* HOW TO COMPLETE THIS TASK *
Locate every line in the records below that contains the word "binding", and copy each one.
DATA FOR ANALYSIS below:
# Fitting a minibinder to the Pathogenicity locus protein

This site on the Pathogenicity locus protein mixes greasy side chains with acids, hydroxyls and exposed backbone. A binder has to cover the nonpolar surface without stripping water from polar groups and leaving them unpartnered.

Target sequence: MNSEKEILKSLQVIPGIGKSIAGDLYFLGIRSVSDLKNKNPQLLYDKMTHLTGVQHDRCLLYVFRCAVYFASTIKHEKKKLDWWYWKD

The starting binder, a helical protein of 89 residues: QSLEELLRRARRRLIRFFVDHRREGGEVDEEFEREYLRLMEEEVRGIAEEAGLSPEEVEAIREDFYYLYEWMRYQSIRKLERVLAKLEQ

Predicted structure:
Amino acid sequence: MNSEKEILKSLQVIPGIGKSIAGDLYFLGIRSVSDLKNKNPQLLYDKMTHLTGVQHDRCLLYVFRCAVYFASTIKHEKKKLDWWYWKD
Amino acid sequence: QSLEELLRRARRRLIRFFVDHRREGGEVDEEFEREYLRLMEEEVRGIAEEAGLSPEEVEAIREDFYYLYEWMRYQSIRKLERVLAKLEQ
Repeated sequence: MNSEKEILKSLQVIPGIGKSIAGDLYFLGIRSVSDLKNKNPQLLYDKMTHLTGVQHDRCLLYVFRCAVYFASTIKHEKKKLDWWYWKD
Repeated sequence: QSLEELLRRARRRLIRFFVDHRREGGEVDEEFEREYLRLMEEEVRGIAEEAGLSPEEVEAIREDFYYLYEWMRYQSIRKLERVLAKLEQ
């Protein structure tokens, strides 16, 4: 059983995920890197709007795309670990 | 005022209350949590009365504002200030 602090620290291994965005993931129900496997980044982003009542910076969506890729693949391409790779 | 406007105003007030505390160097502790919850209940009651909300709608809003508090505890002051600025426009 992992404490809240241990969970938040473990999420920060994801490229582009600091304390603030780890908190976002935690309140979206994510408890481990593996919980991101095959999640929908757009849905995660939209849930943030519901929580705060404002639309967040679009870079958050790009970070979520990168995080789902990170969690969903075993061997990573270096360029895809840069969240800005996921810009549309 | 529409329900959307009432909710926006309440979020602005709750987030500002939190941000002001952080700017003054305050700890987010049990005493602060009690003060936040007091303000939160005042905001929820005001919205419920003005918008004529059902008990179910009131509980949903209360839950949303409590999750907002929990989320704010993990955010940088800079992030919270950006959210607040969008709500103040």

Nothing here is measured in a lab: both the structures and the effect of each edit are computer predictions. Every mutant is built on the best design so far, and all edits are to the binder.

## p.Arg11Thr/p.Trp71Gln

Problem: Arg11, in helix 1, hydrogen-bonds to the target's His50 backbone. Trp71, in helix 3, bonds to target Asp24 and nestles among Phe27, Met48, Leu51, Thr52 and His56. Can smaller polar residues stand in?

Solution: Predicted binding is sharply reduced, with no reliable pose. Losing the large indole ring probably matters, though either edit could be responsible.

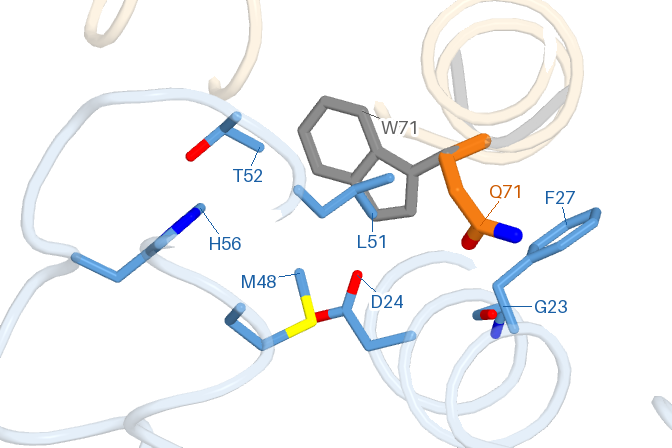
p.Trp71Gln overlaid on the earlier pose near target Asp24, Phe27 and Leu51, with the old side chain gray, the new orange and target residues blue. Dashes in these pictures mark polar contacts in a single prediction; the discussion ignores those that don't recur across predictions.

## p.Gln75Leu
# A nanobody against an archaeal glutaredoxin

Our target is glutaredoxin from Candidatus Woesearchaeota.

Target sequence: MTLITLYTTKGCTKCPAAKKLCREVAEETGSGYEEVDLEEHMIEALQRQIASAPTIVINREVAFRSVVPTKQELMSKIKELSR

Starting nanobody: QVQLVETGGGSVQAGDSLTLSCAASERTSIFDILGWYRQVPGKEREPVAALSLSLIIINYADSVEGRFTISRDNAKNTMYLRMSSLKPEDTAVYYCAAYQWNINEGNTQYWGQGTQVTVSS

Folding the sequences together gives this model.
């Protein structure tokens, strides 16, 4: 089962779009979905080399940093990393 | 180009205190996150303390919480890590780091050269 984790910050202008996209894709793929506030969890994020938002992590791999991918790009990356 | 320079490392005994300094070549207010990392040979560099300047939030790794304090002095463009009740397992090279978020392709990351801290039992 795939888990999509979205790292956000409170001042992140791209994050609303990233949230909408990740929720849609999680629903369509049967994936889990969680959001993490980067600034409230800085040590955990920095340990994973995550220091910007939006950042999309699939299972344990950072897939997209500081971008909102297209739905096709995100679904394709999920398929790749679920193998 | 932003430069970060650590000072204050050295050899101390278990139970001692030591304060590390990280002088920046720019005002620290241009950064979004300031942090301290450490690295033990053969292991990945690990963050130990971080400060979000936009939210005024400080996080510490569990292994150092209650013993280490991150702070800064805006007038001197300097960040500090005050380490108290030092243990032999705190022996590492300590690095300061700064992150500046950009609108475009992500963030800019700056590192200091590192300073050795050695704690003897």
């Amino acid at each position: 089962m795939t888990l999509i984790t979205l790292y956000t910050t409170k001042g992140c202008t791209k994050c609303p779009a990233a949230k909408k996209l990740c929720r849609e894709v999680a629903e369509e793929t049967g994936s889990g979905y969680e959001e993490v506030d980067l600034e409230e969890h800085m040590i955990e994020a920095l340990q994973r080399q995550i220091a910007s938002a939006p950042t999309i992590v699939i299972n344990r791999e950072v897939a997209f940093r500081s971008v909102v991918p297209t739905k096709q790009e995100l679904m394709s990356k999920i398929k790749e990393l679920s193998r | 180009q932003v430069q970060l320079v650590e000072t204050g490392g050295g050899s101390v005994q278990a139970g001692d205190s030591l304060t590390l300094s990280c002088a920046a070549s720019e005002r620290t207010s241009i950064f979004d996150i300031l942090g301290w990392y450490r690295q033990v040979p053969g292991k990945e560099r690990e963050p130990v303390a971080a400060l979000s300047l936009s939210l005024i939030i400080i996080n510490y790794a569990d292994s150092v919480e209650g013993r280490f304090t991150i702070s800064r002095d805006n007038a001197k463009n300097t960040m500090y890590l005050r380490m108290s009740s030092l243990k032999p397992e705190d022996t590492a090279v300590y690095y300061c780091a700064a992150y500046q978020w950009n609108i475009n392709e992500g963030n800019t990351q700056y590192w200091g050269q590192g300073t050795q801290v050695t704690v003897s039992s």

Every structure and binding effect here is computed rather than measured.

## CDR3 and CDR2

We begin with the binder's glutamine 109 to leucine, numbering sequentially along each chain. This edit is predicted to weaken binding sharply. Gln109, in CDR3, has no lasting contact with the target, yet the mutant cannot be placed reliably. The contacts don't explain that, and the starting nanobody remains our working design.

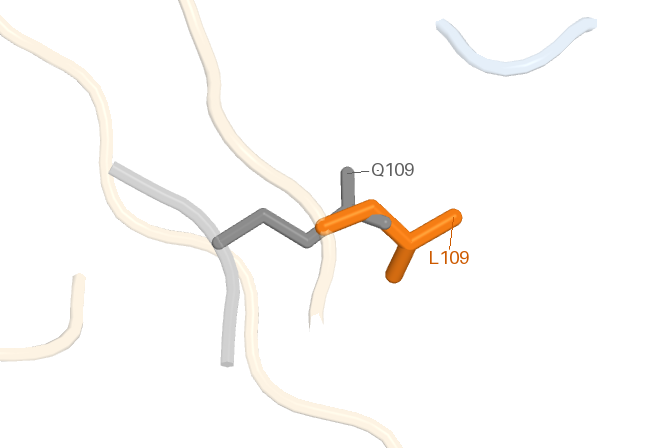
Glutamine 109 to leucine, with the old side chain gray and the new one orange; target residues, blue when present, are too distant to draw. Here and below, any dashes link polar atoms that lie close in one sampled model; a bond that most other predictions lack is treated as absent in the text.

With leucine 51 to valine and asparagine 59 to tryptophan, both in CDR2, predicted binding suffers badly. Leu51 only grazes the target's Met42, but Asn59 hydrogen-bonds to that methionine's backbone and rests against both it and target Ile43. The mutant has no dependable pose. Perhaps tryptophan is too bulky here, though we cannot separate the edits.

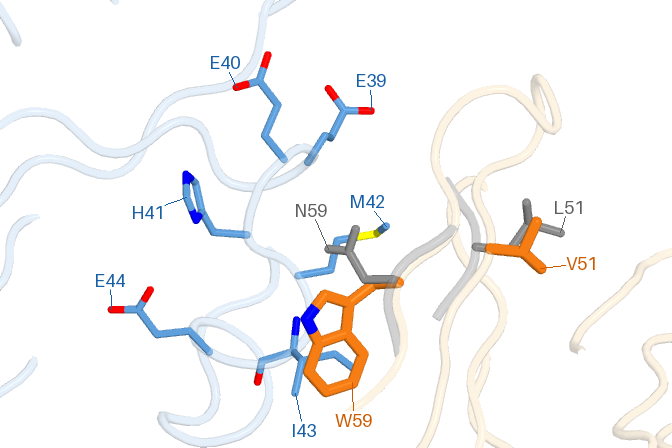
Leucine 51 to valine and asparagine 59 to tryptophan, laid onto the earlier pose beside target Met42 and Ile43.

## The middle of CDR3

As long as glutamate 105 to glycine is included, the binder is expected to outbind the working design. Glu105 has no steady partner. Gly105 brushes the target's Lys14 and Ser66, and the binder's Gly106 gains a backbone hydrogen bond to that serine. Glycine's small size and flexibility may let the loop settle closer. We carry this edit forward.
End of DATA FOR ANALYSIS.
* YOUR RESPONSE *
Solution: Predicted binding is sharply reduced, with no reliable pose. Losing the large indole ring probably matters, though either edit could be responsible.
Every structure and binding effect here is computed rather than measured.
We begin with the binder's glutamine 109 to leucine, numbering sequentially along each chain. This edit is predicted to weaken binding sharply. Gln109, in CDR3, has no lasting contact with the target, yet the mutant cannot be placed reliably. The contacts don't explain that, and the starting nanobody remains our working design.
With leucine 51 to valine and asparagine 59 to tryptophan, both in CDR2, predicted binding suffers badly. Leu51 only grazes the target's Met42, but Asn59 hydrogen-bonds to that methionine's backbone and rests against both it and target Ile43. The mutant has no dependable pose. Perhaps tryptophan is too bulky here, though we cannot separate the edits.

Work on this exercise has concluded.